EXERCISE INPUT —
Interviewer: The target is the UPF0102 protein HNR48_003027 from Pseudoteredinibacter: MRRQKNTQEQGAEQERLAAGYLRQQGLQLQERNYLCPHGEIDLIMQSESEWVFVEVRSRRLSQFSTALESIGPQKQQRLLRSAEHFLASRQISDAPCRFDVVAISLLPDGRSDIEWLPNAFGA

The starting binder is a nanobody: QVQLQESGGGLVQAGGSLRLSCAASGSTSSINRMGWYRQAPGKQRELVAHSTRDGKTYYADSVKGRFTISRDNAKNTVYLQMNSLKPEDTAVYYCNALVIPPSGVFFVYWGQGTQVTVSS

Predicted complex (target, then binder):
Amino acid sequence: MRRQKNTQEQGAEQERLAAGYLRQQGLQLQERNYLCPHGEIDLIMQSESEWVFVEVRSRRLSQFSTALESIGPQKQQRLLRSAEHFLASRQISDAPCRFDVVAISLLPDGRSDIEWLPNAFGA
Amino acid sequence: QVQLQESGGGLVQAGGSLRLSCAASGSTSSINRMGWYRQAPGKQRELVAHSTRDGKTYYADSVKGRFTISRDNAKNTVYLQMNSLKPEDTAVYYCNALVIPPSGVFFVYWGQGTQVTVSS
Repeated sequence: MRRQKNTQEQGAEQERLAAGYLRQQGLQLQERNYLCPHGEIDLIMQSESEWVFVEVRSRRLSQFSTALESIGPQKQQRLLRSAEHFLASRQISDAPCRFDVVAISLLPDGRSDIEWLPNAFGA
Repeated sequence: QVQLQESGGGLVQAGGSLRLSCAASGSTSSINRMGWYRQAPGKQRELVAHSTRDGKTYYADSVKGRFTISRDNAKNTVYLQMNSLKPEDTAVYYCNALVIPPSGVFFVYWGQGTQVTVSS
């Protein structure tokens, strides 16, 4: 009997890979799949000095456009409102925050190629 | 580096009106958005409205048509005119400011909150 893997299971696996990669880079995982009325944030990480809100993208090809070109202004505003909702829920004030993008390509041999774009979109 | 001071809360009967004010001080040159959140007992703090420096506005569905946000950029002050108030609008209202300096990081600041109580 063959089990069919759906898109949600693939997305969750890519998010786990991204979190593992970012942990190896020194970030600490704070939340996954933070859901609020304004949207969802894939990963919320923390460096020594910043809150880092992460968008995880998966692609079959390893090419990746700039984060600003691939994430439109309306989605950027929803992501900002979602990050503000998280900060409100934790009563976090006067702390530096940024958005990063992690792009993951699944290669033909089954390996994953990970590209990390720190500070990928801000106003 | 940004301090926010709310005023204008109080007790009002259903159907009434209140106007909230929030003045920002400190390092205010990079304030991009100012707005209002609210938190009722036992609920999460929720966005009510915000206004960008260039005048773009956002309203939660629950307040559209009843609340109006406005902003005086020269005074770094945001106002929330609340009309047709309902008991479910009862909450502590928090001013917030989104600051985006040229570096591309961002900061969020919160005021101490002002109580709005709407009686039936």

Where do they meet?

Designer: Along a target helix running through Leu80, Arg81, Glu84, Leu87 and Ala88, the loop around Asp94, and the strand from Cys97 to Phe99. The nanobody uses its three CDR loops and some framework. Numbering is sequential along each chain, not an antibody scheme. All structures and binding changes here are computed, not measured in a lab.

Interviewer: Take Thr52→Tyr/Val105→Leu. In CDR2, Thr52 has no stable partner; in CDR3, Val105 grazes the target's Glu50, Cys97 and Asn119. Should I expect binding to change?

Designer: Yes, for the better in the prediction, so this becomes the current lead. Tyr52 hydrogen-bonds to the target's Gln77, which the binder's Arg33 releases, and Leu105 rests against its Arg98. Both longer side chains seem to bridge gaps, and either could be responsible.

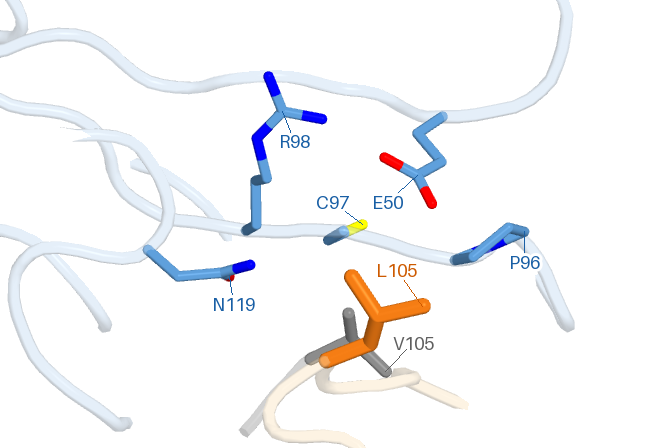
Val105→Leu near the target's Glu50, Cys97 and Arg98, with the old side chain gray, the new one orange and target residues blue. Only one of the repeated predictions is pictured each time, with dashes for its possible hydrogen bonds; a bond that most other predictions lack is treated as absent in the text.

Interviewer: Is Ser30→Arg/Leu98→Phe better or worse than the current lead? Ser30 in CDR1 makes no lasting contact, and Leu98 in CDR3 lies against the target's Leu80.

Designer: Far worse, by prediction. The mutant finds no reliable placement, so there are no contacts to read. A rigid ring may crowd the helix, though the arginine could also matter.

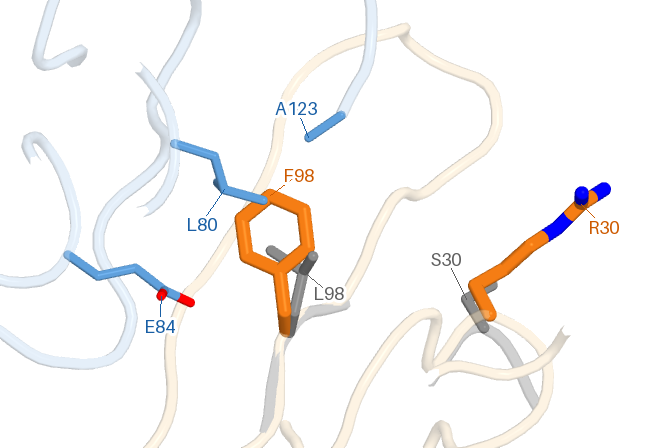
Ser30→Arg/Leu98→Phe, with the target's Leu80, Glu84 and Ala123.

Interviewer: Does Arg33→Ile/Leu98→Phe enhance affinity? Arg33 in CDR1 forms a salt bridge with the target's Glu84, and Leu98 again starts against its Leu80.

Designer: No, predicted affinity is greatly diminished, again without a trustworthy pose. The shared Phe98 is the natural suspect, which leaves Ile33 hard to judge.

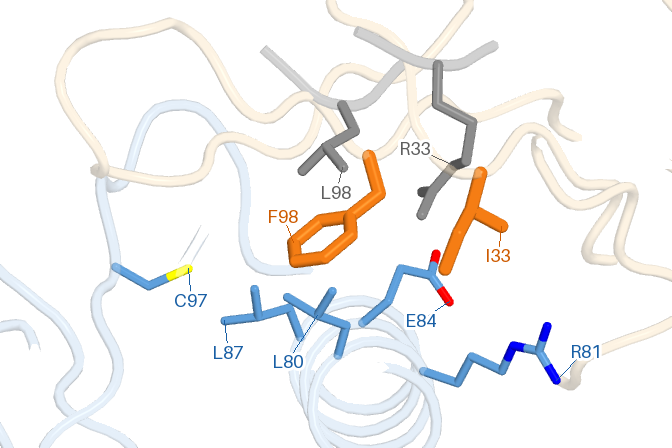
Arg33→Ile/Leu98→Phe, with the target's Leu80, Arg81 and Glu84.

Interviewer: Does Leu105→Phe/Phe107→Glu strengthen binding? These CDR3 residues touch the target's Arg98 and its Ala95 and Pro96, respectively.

TASK STATEMENT — Begin the copy at the line containing "Designer: Yes, for" and end it at the last line of the records; transcribe exactly and exclude pictures.

ANSWER TO THIS EXERCISE —
Designer: Yes, for the better in the prediction, so this becomes the current lead. Tyr52 hydrogen-bonds to the target's Gln77, which the binder's Arg33 releases, and Leu105 rests against its Arg98. Both longer side chains seem to bridge gaps, and either could be responsible.

Val105→Leu near the target's Glu50, Cys97 and Arg98, with the old side chain gray, the new one orange and target residues blue. Only one of the repeated predictions is pictured each time, with dashes for its possible hydrogen bonds; a bond that most other predictions lack is treated as absent in the text.

Interviewer: Is Ser30→Arg/Leu98→Phe better or worse than the current lead? Ser30 in CDR1 makes no lasting contact, and Leu98 in CDR3 lies against the target's Leu80.

Designer: Far worse, by prediction. The mutant finds no reliable placement, so there are no contacts to read. A rigid ring may crowd the helix, though the arginine could also matter.

Ser30→Arg/Leu98→Phe, with the target's Leu80, Glu84 and Ala123.

Interviewer: Does Arg33→Ile/Leu98→Phe enhance affinity? Arg33 in CDR1 forms a salt bridge with the target's Glu84, and Leu98 again starts against its Leu80.

Designer: No, predicted affinity is greatly diminished, again without a trustworthy pose. The shared Phe98 is the natural suspect, which leaves Ile33 hard to judge.

Arg33→Ile/Leu98→Phe, with the target's Leu80, Arg81 and Glu84.

Interviewer: Does Leu105→Phe/Phe107→Glu strengthen binding? These CDR3 residues touch the target's Arg98 and its Ala95 and Pro96, respectively.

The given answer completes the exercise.